The passage begins with some people telling Jesus about Galileans that Pilate had murdered, and then added their blood to the sacrifices they were offering. They were the victim of someone else’s brutality. Like the victims of terrorism. In 2001 people asked ‘where was God on September 11th?’ Jesus asks, “Do you think that these Galileans were worse sinners than all the other Galileans because they suffered this way?” He answers his own question: “I tell you, no!” Neither is there justification for thinking that the World Trade Centre tragedy was God’s judgement on America.

Then Jesus brings up the case of the eighteen people who died when the tower in Siloam fell on them. We might blame secondary causes for such a tragic accident—perhaps that wall had weakened over time and nature took it course.

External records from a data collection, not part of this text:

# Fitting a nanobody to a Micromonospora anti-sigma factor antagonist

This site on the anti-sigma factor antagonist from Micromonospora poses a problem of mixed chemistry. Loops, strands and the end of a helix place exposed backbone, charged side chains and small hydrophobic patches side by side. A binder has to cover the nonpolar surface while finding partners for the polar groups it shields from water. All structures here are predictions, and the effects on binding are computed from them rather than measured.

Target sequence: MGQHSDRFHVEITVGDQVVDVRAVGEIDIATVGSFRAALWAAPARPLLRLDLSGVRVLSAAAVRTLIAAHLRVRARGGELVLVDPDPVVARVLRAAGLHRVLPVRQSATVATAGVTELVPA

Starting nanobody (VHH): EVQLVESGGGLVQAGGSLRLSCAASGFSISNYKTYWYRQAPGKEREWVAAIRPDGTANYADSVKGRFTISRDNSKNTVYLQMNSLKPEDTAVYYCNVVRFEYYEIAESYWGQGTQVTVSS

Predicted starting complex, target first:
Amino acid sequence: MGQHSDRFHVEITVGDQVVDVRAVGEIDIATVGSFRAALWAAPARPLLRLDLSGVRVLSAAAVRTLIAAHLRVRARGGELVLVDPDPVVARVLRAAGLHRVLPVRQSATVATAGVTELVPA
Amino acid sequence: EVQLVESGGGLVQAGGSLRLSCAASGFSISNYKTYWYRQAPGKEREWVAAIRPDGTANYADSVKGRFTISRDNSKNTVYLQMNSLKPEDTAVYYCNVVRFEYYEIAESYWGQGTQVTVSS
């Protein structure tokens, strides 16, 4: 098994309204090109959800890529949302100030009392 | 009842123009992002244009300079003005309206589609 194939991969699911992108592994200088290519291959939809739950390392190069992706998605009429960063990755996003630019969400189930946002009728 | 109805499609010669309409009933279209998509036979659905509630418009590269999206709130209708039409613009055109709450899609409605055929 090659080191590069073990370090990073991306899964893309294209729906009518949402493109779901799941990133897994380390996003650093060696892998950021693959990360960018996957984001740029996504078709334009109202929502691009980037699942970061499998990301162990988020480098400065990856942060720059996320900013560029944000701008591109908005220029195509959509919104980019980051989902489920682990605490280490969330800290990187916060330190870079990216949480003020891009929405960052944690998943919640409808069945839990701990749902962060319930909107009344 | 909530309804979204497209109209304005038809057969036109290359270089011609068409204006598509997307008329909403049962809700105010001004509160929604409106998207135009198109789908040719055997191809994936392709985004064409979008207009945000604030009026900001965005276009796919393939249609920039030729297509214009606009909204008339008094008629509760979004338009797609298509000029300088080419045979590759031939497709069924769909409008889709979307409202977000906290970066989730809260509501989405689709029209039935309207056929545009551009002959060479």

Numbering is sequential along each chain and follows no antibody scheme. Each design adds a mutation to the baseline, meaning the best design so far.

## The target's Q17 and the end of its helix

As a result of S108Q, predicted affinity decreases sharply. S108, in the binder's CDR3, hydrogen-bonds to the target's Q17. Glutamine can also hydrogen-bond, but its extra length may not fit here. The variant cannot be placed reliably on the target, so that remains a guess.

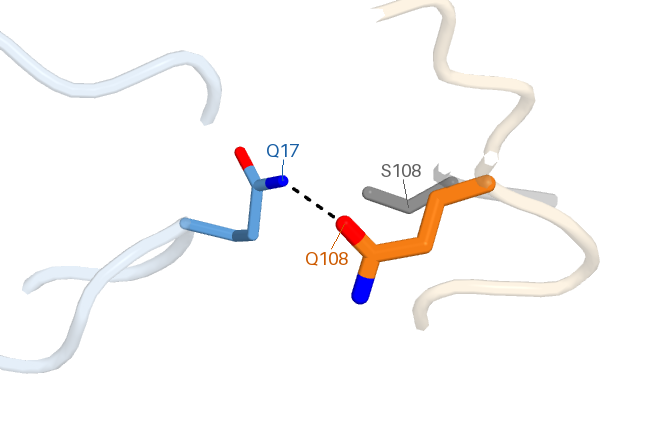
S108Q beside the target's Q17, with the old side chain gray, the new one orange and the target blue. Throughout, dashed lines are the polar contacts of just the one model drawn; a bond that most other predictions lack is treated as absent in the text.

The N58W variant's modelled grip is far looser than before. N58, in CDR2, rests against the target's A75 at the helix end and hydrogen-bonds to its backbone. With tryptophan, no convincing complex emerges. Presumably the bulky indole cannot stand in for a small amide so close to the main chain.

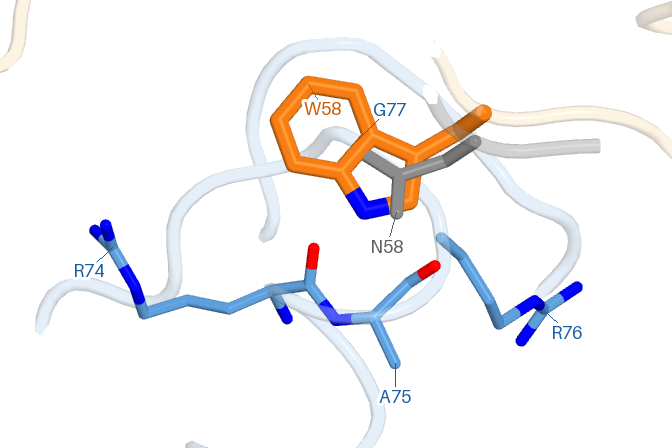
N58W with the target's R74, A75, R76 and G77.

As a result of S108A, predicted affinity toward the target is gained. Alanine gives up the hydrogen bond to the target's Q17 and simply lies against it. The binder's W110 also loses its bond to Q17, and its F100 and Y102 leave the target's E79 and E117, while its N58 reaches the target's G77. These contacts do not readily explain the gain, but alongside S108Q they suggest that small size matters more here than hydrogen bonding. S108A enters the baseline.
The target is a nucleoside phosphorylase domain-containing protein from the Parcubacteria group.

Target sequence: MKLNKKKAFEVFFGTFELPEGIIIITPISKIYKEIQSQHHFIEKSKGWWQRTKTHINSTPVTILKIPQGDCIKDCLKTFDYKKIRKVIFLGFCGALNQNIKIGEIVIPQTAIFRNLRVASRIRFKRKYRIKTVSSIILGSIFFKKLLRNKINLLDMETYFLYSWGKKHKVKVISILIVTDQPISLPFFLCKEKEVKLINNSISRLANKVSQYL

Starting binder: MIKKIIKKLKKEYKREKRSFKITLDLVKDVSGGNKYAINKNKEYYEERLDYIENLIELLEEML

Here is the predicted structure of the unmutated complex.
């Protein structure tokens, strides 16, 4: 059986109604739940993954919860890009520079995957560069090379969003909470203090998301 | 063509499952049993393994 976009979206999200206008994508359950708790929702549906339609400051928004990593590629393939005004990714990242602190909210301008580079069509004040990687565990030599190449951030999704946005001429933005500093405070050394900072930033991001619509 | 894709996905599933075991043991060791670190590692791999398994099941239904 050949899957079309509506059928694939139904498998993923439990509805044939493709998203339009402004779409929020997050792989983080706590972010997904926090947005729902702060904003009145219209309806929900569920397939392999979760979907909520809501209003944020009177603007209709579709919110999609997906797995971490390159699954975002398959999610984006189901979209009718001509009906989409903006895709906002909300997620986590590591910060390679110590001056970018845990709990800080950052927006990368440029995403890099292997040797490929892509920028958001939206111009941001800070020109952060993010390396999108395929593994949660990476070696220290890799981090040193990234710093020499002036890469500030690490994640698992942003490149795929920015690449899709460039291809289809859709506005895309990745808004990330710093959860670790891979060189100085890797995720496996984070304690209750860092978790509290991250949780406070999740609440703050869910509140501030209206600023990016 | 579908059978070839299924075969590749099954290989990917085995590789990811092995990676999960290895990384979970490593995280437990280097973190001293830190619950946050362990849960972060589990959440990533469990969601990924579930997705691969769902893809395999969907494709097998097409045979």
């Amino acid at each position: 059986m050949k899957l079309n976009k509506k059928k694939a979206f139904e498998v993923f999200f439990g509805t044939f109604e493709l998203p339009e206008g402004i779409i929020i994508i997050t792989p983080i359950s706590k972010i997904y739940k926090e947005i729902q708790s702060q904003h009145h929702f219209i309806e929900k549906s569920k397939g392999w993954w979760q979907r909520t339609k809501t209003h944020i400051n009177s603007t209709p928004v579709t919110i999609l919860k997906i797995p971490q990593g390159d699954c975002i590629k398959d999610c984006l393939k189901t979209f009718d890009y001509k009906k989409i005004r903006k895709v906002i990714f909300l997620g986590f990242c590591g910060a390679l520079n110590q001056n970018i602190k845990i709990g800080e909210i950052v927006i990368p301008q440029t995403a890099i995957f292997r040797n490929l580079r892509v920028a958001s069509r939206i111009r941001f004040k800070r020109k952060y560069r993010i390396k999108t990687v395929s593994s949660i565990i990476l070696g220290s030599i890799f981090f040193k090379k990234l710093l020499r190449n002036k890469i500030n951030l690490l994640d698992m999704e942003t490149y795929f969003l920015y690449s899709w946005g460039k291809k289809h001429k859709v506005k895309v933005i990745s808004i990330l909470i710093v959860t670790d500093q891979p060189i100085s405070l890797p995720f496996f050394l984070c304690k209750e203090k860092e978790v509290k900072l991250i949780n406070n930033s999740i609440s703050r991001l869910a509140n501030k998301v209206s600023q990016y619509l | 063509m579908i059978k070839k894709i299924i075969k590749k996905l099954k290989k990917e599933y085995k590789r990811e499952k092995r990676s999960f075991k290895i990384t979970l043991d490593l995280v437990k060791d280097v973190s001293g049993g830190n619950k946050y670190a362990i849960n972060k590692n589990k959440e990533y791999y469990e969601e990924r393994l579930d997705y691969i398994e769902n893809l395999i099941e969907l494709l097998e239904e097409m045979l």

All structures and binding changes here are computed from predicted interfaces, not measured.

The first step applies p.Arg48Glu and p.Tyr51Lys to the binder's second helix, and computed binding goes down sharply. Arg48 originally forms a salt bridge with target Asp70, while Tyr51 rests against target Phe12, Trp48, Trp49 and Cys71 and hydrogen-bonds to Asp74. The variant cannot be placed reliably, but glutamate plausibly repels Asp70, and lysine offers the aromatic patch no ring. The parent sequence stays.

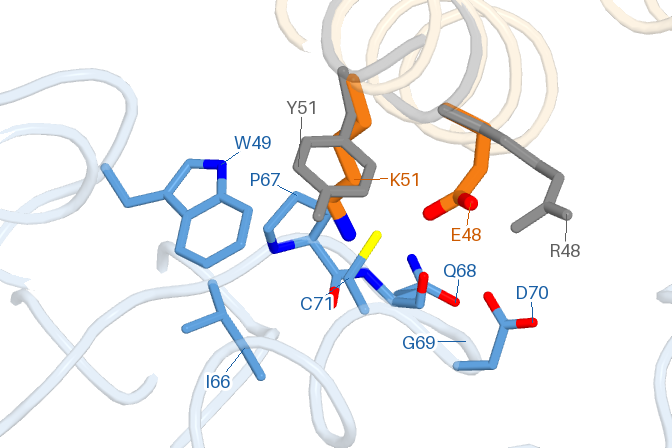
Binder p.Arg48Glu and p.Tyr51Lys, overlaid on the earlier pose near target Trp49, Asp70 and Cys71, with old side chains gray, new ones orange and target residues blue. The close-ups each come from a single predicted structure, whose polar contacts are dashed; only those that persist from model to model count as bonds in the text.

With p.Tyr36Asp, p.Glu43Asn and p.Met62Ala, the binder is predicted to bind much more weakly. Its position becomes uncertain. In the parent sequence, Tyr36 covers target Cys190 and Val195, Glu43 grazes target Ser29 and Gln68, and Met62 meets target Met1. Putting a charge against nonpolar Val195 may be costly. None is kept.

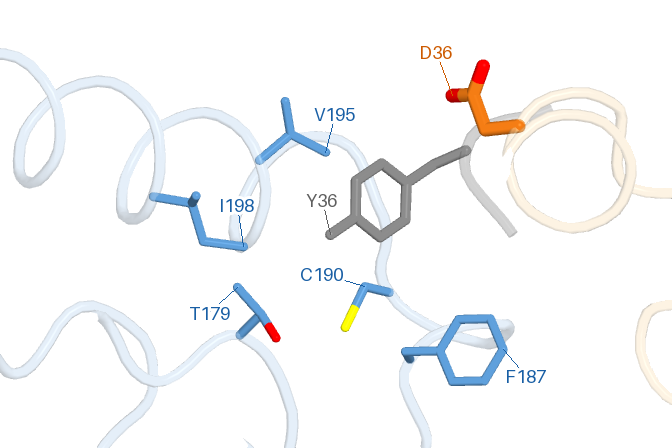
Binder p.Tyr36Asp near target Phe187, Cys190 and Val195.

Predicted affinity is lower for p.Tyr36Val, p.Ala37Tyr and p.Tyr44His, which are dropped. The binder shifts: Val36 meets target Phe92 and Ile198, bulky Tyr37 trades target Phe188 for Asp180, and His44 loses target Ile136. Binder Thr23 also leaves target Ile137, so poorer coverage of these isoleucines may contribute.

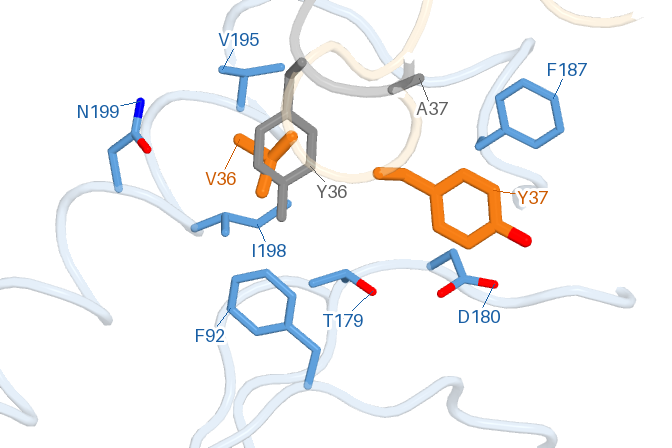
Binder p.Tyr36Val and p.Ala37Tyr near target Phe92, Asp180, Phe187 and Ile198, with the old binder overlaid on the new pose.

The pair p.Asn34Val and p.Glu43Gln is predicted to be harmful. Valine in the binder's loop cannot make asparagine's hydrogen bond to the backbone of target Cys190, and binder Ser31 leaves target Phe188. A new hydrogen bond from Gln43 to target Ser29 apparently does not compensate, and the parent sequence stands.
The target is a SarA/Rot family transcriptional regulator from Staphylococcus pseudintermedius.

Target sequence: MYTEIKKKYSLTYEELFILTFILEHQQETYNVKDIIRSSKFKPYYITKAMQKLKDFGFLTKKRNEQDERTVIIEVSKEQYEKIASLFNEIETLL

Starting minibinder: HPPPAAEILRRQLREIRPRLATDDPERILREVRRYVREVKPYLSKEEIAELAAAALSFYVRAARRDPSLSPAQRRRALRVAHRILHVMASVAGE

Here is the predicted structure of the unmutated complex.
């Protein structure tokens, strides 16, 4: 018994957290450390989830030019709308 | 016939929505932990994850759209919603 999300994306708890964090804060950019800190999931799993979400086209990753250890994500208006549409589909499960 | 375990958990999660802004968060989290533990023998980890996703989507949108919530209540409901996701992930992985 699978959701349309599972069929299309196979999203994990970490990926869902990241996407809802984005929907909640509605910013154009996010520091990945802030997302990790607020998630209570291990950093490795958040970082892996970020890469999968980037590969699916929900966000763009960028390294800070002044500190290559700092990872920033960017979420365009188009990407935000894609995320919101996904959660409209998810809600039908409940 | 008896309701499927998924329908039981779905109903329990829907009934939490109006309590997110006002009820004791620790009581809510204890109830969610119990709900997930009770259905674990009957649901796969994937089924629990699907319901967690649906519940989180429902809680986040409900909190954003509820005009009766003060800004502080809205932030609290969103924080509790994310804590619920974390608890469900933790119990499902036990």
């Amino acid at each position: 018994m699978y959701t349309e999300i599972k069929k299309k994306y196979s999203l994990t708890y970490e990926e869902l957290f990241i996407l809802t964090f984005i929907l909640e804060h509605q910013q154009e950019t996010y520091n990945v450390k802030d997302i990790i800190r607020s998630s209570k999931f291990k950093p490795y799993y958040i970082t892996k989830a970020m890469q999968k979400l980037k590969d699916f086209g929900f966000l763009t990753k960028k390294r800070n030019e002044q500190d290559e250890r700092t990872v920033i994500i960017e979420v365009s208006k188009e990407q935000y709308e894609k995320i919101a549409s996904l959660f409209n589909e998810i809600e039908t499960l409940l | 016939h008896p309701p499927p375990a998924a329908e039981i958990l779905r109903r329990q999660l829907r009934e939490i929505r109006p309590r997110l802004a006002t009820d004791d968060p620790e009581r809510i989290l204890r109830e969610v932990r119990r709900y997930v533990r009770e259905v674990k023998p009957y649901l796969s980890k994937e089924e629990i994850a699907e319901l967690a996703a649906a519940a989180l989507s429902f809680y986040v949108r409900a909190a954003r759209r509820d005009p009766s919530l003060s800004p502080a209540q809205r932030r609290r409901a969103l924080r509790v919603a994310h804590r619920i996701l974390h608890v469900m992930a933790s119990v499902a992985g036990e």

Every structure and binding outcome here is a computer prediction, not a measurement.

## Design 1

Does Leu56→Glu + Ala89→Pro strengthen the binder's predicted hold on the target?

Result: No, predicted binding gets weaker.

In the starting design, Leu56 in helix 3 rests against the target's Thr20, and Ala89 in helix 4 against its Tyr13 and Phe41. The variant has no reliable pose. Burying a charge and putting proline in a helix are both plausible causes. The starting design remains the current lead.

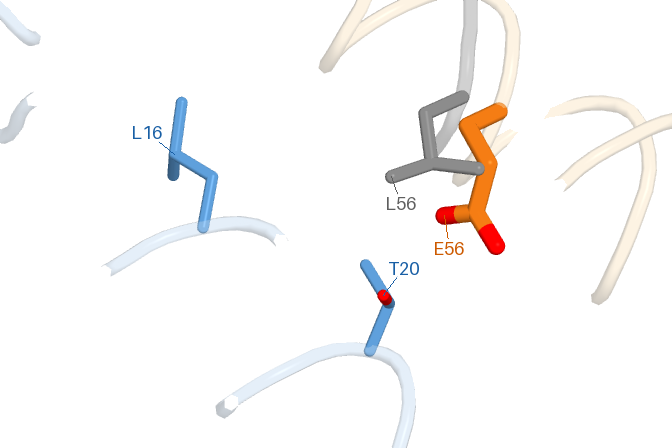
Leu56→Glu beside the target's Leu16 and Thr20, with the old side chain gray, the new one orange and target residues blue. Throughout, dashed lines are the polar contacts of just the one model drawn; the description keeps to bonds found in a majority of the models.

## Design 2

We might think ‘those poor people; they were in the wrong place at the wrong time.’ But surely God could have intervened? With regards the earthquake in Haiti we can point to the movement of the earth’s plates, but we are still left with a fact which we may find uncomfortable, that the Bible portrays God as being in absolute command of his creation. Though we may be left perplexed as to how it can be, the Bible simultaneously claims that God does not willingly afflict or grieve the children of men (Lam. 3:33), has mercy on all he has made (Ps. 145:9) and yet is in sovereign control over calamities in such a way that they do not occur somehow outside or against his will (Amos 3:6; Is. 45:7). Again Jesus does away with the suggestion that the tower in Siloam fell on those people because their guilt was worse than others living in Jerusalem. Don’t listen to those who come up with specific theories as to why God brought this earthquake at this time on this place—they speak without Biblical warrant.